Sempre me interessou desde a primeira hora ter a par dos fotógrafos [profissionais] também trabalhos do homem do talho ou do carteiro. Nunca me foi muito difícil fazer convites a pessoas. A Pickpocket teve no meio destas 65 exposições até agora algumas de pessoas que nunca sequer tinham pegado numa máquina fotográfica. Esse tipo de projectos sempre foi o que me deu mais entusiasmo: não procurar o convencional. Obviamente que apenas me interessavam as exposições com um conceito. Nunca quis fazer apresentações de portfólio. Para isso há o Flickr na internet. Procurava projectos com uma ideia, de preferencia que não fossem também projectos com os materiais prontos a chegar e montar, mas projectos com uma intenção e onde se pudesse trabalhar a concretização no espaço especifico da galeria ou até o próprio conceito - e metade das exposições foram assim. Para mim, a actividade e o cunho de uma galeria é mais do que uma escolha de autores. Se for só isso é um pouco desmotivante. A mim uma das imensas coisas que me motivou nas actividades da galeria foi essa seleção e também alguma proximidade na criação dos artistas das instalações feitas na galeria. A Pickpocket sempre foi um espaço de total liberdade e incentivá-lo era uma das minhas responsabilidades.


LV: Tinhas um interesse em receber projectos que dificilmente estariam em exposição noutros sítios?

RP: Desde o inicio me interessei por projectos mais marginais, no sentido em que dificilmente poderiam ser expostos noutros locais, pelo seu lado mais provocador ou até libertário, porque eram site specific ou porque simplesmente estavam longe de ter qualquer interesse “comercial”. Ainda hoje me parece mais estimulante fazer esse trabalho. De resto, existem espaços com vocações diferentes que aprecio, mas que francamente não tenho know how para seguir o modelo, nem tão pouco uma rede nem os meios para fazer esse trabalho tão especifico e dificil que é manter uma galeria nos moldes supostamente esperados: com vendas regulares, carteira de clientes e promoção musculada dos seus artistas.

Uma coisa que foi acontecendo e pela qual tenho muita estima foi alguns projectos terem seguido para outros espaços, depois de concebidos para a Pickpocket. Alguns eram mais complicados de isso acontecer, até porque foram feitos especificamente para as paredes da galeria e dificilmente encaixam num outro local. Uma coisa que me agradou e surpreendeu sempre durante estes anos foi essa capacidade das pessoas que lá expuseram de tentarem tirar o máximo partido dos poucos recursos que a galeria proporcionava, e isso também devido ao facto de eu não ter capacidade de produzir as obras.

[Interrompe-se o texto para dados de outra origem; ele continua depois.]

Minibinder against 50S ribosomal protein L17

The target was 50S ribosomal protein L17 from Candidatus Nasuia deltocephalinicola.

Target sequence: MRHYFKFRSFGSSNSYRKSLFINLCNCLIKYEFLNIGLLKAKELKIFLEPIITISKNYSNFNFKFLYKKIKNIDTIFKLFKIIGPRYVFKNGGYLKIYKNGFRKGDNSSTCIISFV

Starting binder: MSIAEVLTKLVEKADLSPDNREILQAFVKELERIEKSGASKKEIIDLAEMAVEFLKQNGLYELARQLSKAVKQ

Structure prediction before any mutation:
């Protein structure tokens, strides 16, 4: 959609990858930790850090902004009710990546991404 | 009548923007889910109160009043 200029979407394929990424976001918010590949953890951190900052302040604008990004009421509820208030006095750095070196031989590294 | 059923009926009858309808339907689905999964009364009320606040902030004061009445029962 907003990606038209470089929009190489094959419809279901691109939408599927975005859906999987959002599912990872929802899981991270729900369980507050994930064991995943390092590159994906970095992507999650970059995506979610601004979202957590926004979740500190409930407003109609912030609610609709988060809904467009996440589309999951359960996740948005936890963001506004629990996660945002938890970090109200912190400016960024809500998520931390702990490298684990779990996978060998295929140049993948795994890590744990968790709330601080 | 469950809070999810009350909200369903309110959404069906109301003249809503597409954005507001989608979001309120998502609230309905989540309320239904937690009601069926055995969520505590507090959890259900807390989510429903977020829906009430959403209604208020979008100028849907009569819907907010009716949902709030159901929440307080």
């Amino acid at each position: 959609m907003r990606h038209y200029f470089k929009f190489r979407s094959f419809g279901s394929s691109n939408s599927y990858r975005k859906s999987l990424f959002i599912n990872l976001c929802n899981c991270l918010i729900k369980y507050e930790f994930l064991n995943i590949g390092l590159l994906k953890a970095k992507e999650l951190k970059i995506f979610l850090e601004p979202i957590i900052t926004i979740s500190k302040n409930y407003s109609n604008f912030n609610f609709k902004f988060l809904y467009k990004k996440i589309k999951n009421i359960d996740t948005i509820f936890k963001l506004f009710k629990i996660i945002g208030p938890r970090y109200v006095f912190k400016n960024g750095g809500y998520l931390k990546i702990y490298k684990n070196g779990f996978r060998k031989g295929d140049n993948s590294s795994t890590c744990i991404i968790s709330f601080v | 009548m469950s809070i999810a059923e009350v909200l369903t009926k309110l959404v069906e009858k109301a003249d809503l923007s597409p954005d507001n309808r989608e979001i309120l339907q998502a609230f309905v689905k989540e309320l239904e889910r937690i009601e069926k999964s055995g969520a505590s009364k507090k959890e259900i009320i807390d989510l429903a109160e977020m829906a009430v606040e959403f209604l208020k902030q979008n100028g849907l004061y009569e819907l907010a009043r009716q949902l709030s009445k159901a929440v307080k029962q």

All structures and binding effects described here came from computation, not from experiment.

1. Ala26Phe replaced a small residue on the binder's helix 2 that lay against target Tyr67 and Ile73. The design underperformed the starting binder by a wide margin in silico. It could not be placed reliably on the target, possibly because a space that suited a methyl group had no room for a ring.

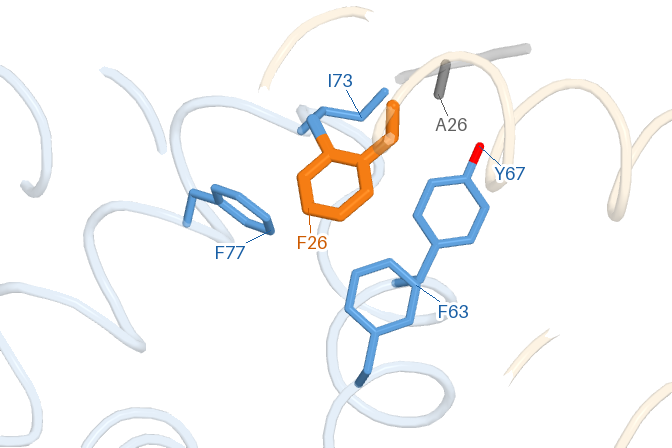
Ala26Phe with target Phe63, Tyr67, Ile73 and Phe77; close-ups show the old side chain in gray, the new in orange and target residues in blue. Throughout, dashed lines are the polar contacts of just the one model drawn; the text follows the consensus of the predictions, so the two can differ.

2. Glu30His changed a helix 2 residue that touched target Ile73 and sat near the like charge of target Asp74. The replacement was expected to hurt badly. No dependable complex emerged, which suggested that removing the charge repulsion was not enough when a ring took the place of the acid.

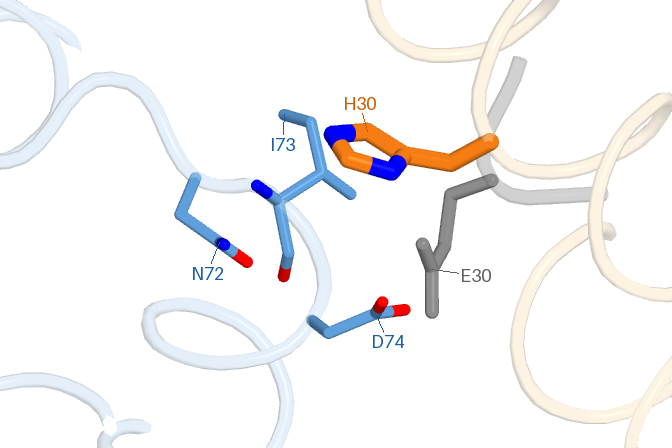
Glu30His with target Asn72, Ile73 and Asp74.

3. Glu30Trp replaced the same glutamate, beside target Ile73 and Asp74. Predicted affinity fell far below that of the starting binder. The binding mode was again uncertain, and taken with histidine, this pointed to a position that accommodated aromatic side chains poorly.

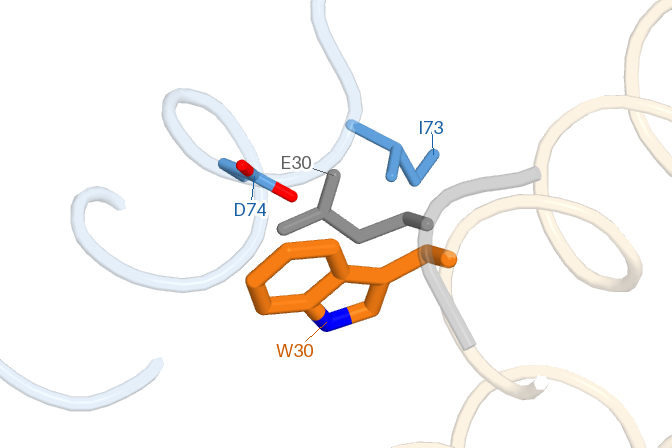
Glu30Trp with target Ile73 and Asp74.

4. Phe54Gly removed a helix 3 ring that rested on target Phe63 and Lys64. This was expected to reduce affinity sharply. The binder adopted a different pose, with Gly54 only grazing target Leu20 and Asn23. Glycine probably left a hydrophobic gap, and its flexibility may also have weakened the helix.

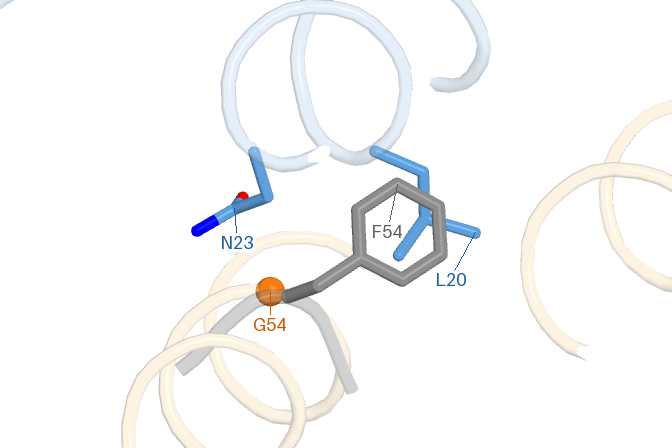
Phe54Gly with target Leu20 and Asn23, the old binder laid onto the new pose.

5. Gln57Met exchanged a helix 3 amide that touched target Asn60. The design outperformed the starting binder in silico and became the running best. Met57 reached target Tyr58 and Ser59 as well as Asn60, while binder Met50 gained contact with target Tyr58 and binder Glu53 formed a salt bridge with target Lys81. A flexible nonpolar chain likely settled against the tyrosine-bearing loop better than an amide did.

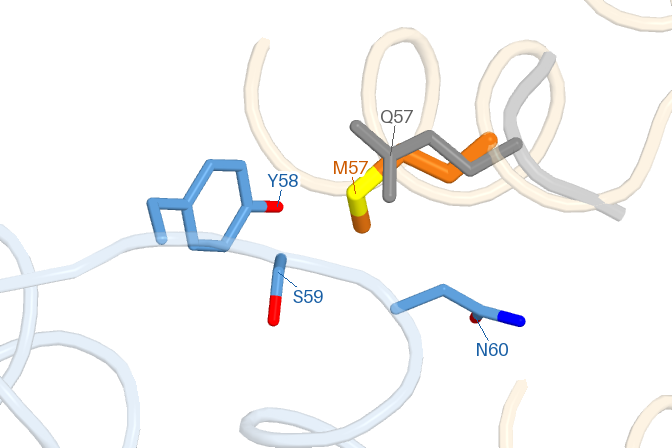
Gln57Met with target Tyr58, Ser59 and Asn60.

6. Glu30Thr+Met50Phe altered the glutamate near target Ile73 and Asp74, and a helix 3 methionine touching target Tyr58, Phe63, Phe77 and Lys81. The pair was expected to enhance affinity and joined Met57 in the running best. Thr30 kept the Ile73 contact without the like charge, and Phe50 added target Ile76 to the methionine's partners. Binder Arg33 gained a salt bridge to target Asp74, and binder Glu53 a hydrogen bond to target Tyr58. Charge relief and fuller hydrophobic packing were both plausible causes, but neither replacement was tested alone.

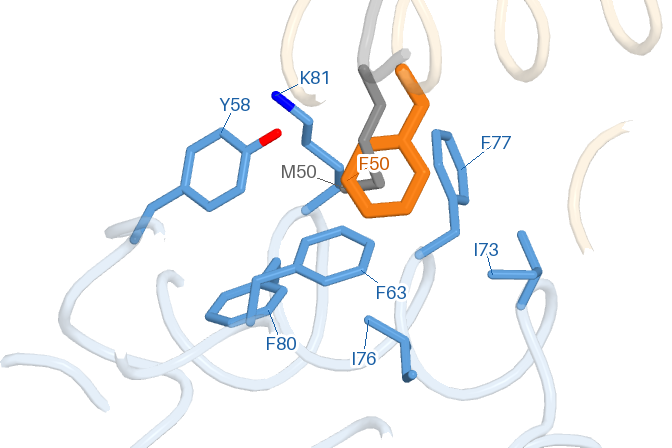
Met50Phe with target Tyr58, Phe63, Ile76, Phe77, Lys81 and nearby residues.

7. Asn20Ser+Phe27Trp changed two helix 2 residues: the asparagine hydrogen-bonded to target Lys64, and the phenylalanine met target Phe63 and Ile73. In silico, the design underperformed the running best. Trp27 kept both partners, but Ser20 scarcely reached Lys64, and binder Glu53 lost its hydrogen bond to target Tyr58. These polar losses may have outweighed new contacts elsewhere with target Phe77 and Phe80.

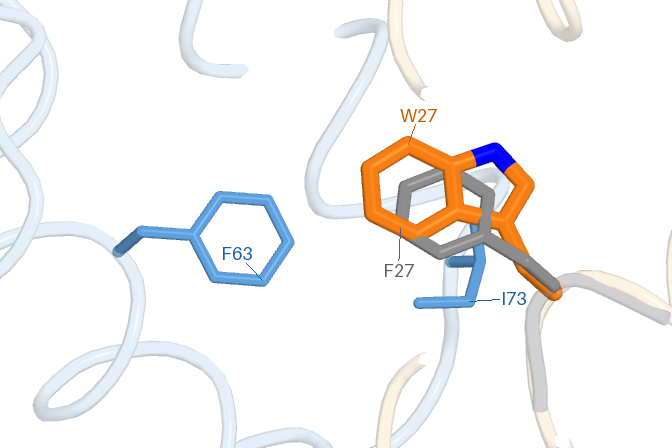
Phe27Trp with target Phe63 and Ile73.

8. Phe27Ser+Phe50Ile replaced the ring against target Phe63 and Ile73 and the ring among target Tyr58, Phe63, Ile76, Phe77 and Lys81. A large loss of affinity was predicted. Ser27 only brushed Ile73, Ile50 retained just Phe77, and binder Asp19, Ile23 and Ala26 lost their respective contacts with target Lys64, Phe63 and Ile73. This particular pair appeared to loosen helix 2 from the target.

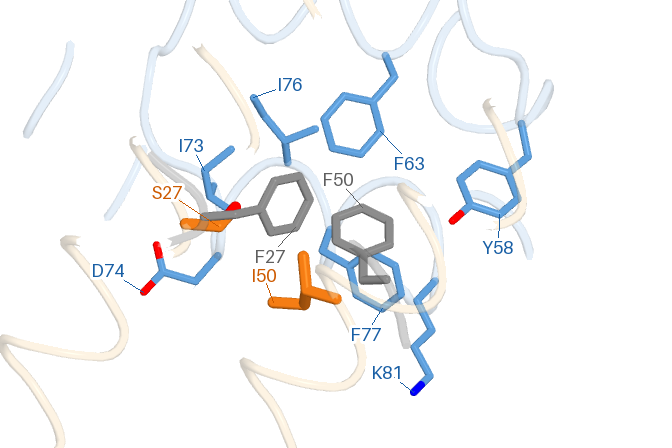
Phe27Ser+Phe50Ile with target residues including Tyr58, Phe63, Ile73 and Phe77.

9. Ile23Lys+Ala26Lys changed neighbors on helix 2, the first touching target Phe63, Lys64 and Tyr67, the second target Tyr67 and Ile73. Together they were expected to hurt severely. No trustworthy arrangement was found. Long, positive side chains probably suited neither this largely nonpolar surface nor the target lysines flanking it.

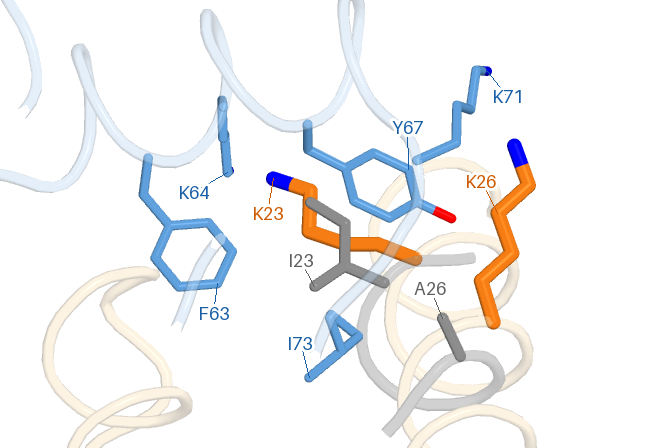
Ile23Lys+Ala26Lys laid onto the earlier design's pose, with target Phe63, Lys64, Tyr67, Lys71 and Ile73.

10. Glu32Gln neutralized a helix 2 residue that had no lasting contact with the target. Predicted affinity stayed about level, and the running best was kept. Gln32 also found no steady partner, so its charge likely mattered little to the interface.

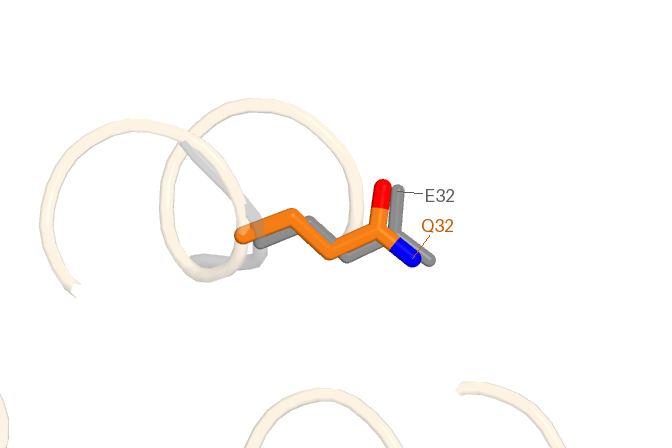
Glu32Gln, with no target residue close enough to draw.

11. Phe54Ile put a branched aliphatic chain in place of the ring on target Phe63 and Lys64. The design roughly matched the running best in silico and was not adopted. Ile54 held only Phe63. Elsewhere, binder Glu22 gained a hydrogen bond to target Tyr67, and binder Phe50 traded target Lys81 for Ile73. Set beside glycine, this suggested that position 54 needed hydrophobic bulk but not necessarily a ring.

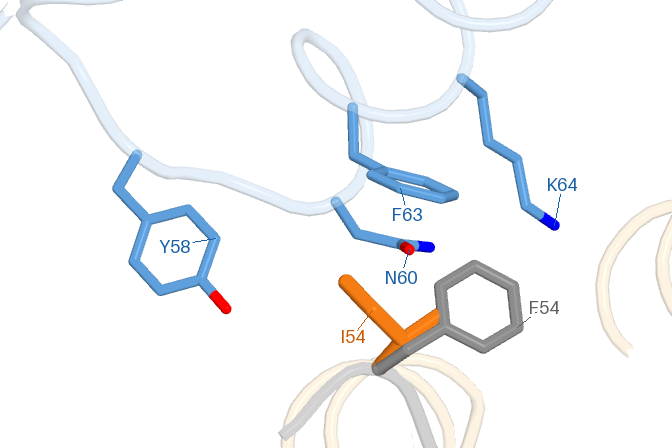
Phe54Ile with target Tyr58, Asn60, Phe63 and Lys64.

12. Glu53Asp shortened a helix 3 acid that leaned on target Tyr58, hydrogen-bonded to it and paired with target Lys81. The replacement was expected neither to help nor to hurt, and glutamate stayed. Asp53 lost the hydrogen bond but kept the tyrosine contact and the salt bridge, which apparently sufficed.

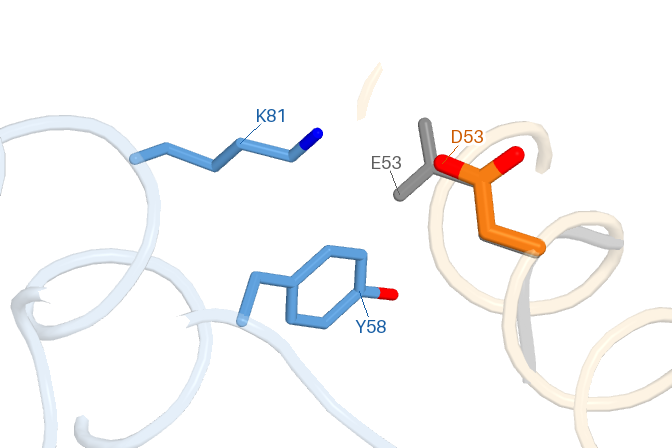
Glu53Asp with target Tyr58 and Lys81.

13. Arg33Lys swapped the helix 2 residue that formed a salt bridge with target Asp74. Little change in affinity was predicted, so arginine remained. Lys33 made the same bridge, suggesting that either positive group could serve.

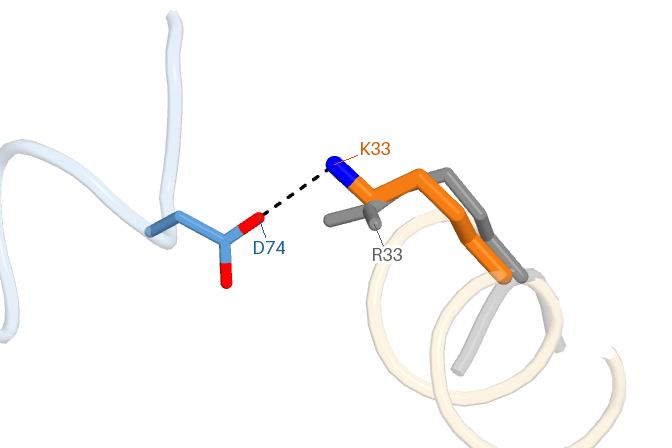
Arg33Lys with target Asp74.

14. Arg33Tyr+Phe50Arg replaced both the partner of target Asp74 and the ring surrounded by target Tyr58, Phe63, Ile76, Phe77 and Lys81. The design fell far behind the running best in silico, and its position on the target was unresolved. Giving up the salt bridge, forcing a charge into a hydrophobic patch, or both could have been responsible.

Uma das características da galeria nos primeiros anos, o modo como ela era administrada, prendia-se com uma das dificuldades que eu tinha: a minha disponibilidade de tempo e o compromisso de fazer uma exposição de 15 em 15 dias. Devo dizer que cumpri esse objectivo doido no primeiro ano, em 2010, com 25 exposições. E mantive um ritmo parecido nos anos subsequentes. Nos primeiros tempos, antes de ter uma colaboradora a tempo inteiro, resolvi a questão da manutenção do horario de abertura da forma mais simples do mundo: deixando a responsabilidade da abertura da galeria na mão dos artistas (e de alguns voluntários, amigos da galeria). Isto permitiu logo desde o início dar um cunho especial à galeria, pois qualquer pessoa que lá fosse tinha a possibilidade de falar directamente com o artista que expunha, de forma descomprometida. O próprio artista podia ou não dizer que era o autor do trabalho a quem visitava a galeria, aproveitando para perceber a reacção das pessoas. Quando eu digo que as pessoas iam ficando e falando, também muito se devia a esta particularidade, uma vez que os próprios artistas se empenhavam em convidavar e receber pessoalmente o público, o que faz muita diferença.
Eu nunca quis pensar sériamente a galeria como um stand de vendas, porque até nem é essa a minha profissão. Para que é que me ia meter numa actividade tão complicada sem saber nada dela? E o tipo de pessoas que eu ia convidar não iam vender nada de qualquer maneira, por isso não podia ter pretensões a grandes vendas e nunca foi esse o objectivo prioritário da galeria. Esse reconhecimento libertou-me para a escolha dos artistas a convidar, no tipo de trabalhos a apresentar e no próprio público-alvo. No inicio, eu próprio tinha dificuldade em assumir que a Pickpocket era uma galeria, apesar de ostentar esse nome.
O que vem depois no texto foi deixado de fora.